About this task:
Up to and including the line with "How can one", please set down the entries below exactly, starting from the first line.

::::::::::

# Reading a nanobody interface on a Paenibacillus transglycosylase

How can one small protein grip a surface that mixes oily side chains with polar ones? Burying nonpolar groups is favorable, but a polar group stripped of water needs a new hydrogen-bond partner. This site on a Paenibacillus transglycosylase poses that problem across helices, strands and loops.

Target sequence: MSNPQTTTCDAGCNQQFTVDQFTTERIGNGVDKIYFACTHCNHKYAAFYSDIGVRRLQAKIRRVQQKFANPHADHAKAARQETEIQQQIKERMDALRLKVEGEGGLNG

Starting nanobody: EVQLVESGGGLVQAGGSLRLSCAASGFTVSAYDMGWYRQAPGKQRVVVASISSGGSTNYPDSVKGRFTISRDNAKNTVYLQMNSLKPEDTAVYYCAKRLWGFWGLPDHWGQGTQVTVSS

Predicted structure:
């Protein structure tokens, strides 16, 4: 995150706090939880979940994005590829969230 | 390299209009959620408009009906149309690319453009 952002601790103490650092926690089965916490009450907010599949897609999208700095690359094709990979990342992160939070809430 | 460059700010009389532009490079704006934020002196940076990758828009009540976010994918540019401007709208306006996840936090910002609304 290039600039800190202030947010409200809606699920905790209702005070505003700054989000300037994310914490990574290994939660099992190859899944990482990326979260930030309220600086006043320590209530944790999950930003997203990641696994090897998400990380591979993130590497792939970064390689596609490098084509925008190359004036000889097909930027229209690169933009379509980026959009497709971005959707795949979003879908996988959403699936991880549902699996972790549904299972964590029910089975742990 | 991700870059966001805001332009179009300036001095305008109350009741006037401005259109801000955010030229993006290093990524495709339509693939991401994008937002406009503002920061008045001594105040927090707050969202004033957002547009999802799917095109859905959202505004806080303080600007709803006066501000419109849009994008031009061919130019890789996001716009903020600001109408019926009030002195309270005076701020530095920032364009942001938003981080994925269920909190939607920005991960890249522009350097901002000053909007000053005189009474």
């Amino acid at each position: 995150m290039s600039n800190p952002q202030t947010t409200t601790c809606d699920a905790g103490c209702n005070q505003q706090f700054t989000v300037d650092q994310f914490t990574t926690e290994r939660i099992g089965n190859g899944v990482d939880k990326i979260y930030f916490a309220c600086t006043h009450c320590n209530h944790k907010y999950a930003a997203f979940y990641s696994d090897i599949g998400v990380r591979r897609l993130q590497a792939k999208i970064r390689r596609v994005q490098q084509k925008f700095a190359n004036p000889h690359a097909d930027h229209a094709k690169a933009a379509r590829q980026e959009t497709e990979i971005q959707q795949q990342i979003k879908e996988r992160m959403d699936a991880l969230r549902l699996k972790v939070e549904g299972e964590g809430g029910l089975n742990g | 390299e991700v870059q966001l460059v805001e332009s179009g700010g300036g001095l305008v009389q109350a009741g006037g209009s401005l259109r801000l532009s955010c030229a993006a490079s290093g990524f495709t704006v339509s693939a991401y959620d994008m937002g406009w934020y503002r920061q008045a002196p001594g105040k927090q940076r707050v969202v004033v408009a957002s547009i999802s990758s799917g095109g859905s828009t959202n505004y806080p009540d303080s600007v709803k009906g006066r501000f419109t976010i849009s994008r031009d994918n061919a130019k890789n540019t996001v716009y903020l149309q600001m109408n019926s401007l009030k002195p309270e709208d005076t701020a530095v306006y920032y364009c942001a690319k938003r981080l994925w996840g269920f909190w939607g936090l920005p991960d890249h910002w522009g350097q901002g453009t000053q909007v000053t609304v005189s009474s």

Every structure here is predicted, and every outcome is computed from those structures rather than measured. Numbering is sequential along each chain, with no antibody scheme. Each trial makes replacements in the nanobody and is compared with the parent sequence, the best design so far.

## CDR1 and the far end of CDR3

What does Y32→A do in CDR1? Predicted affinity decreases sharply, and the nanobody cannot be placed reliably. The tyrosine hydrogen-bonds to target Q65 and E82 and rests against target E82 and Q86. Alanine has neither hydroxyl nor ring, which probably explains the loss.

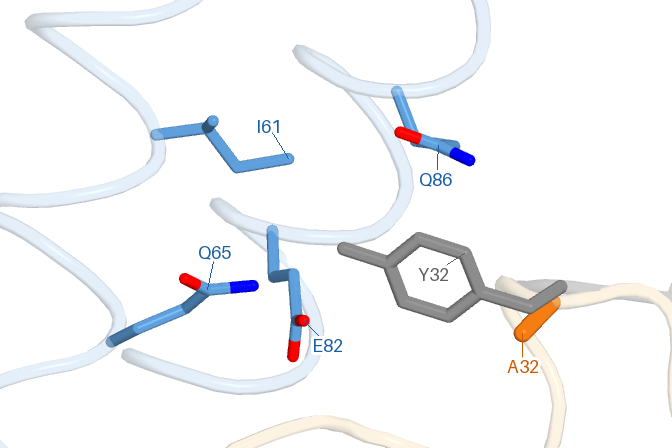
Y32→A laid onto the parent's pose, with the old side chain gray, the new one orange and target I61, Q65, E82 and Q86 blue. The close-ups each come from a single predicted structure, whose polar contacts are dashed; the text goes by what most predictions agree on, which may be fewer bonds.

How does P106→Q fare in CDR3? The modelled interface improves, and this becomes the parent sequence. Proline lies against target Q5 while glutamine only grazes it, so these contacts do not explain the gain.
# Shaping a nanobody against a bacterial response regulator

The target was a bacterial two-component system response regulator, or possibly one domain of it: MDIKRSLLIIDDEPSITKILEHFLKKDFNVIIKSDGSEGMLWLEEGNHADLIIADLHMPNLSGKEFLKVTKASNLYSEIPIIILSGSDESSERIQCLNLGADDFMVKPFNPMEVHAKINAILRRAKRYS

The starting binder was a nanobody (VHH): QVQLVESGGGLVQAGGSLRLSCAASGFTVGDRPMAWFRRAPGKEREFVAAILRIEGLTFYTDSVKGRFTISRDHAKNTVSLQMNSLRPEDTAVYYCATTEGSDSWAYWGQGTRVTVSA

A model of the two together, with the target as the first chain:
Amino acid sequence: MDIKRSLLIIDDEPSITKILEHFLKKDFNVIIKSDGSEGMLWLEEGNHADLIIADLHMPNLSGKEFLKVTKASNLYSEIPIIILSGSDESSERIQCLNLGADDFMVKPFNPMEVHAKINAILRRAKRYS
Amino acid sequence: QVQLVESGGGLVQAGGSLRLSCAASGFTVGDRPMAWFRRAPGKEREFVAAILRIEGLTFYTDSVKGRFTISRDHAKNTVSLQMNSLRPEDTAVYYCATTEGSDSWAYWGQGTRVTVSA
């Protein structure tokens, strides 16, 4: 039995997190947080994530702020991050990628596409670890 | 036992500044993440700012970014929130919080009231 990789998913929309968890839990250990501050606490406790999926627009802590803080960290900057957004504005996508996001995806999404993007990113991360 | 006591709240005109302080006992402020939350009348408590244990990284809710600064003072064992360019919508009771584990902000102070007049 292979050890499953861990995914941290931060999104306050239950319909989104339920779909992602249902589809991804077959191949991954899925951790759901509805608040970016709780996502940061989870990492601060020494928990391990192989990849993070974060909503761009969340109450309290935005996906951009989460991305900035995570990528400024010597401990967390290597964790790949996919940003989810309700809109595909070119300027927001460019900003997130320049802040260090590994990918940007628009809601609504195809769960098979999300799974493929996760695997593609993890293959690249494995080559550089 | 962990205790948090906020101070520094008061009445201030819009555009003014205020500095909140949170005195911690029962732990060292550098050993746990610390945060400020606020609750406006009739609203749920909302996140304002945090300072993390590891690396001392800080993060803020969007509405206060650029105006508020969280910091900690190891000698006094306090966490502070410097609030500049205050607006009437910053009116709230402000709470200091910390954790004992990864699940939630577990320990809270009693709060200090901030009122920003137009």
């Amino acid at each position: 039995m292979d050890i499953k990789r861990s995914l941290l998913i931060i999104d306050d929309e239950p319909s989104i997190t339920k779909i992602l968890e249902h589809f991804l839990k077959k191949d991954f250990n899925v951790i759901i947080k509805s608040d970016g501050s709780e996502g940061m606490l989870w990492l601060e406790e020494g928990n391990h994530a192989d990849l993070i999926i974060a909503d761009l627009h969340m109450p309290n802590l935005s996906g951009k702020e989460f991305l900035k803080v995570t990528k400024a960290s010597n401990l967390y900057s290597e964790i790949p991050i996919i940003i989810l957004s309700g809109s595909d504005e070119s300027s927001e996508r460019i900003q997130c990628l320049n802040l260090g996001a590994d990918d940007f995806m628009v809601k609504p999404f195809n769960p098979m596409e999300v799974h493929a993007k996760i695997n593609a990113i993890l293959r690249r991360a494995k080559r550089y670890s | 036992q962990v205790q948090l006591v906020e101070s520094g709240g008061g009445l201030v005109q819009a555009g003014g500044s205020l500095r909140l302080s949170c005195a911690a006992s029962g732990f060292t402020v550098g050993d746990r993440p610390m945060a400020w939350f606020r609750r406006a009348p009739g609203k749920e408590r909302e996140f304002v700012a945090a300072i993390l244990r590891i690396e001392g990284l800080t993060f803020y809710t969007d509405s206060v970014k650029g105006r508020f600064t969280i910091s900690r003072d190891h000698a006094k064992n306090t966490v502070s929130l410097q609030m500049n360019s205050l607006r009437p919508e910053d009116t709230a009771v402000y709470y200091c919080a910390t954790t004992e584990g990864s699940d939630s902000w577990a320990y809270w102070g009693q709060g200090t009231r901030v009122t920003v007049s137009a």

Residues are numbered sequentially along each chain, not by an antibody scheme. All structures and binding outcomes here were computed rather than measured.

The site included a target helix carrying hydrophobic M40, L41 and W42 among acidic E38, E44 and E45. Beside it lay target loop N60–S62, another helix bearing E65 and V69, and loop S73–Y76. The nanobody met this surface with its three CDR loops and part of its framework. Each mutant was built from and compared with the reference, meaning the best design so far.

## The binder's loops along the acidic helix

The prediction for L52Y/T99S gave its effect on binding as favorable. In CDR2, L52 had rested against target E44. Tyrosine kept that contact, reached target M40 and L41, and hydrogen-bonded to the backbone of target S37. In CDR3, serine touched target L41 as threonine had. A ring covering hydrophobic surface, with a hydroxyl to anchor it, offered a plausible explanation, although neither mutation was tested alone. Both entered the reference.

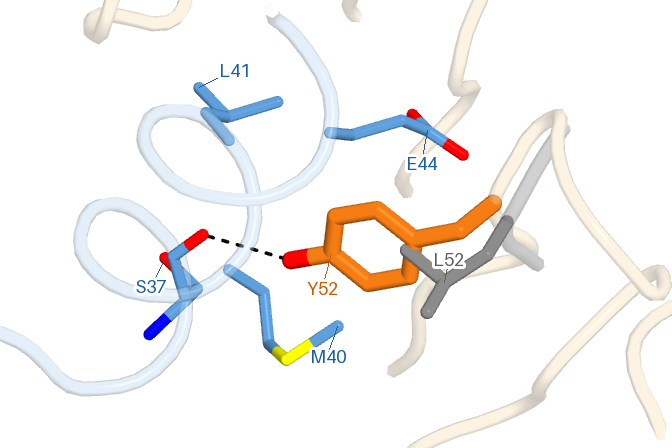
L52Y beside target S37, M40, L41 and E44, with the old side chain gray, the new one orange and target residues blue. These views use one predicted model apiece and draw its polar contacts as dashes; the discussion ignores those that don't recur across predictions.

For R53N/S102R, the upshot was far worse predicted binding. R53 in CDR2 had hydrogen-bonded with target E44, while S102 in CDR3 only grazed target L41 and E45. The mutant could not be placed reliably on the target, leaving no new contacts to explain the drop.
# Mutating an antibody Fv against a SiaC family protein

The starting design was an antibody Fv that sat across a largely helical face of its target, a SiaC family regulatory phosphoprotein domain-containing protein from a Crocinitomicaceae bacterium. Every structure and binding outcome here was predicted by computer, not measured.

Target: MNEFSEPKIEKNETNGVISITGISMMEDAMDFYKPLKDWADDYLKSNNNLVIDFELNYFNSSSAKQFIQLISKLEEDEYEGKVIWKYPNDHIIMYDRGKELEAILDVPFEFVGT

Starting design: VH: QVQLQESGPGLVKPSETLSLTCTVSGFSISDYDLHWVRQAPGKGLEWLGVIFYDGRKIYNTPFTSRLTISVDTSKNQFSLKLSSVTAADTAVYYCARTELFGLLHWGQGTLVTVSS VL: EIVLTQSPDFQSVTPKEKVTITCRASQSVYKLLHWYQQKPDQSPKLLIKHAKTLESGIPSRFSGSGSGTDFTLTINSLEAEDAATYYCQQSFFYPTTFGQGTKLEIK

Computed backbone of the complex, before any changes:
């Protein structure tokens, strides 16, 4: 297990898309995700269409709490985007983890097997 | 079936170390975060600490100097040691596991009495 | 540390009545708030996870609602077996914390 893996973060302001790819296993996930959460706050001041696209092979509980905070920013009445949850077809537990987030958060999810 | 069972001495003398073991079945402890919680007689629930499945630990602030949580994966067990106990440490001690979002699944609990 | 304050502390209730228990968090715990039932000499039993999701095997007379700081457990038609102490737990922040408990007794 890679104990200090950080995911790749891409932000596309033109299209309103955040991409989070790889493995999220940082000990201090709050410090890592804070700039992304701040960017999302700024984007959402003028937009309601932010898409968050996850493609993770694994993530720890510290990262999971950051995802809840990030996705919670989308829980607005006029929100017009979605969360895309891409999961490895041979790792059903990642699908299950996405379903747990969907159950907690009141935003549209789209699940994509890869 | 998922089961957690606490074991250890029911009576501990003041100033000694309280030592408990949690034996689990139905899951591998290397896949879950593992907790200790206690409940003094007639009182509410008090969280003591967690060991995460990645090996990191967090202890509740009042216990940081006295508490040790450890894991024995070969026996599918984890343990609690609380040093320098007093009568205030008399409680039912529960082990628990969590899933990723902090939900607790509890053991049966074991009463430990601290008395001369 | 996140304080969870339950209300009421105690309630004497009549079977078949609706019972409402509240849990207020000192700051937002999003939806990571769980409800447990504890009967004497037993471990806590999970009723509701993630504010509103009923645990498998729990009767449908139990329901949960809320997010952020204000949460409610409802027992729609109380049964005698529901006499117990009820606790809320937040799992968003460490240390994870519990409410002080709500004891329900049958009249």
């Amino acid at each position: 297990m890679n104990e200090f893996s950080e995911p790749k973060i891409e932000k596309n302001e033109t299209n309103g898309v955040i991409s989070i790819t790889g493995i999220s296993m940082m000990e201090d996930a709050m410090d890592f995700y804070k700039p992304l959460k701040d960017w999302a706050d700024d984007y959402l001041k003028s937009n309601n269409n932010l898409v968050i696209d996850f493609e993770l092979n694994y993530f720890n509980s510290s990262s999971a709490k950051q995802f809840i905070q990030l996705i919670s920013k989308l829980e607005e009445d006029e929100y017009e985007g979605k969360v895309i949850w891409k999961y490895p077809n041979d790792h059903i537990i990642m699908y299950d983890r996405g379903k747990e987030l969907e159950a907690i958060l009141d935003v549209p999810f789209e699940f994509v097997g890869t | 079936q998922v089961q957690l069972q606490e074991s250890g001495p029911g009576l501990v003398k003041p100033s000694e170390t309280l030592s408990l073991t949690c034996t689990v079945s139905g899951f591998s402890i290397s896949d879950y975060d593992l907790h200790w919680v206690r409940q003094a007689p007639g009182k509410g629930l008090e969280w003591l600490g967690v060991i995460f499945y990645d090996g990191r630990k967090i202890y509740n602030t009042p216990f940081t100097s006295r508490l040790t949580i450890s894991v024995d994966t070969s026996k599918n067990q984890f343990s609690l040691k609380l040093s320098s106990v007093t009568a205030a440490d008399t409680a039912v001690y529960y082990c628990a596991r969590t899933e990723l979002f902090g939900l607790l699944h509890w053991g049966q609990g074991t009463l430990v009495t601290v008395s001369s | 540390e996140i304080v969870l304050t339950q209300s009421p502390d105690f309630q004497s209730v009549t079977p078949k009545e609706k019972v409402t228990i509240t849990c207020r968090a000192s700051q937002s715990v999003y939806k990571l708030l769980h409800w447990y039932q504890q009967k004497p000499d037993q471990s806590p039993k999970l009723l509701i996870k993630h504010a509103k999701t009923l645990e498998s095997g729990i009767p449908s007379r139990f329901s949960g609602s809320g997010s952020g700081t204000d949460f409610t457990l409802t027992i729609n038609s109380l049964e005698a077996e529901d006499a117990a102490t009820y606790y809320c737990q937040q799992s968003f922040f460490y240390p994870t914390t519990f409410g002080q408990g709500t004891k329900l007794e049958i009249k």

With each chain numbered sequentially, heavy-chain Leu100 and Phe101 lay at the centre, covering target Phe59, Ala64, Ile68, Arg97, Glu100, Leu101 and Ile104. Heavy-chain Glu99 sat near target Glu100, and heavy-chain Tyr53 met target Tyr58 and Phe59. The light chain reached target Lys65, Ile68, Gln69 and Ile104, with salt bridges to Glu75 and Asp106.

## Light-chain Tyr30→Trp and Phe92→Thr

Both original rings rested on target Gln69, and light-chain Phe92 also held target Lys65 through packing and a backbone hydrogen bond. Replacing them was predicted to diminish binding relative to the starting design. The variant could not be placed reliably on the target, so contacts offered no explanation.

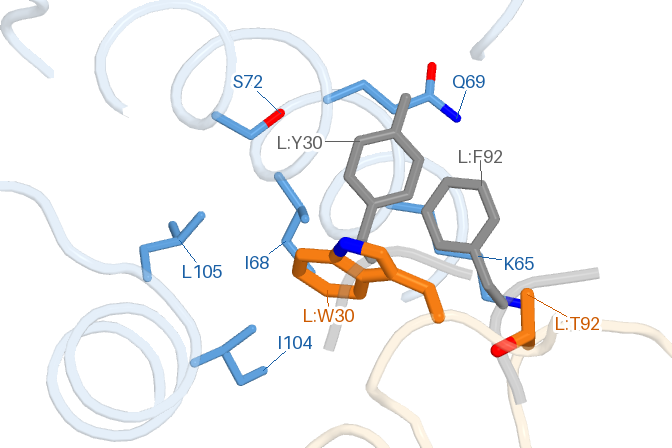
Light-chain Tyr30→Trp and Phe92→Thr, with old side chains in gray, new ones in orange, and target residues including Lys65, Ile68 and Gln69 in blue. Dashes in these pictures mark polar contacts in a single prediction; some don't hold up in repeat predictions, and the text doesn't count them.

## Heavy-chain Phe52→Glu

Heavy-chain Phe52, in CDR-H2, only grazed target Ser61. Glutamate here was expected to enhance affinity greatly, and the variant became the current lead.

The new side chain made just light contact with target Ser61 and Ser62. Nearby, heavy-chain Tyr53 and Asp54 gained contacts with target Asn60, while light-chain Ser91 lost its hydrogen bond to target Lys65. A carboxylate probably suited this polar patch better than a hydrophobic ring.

::::::::::

Result of this task:
# Reading a nanobody interface on a Paenibacillus transglycosylase

How can one small protein grip a surface that mixes oily side chains with polar ones? Burying nonpolar groups is favorable, but a polar group stripped of water needs a new hydrogen-bond partner. This site on a Paenibacillus transglycosylase poses that problem across helices, strands and loops.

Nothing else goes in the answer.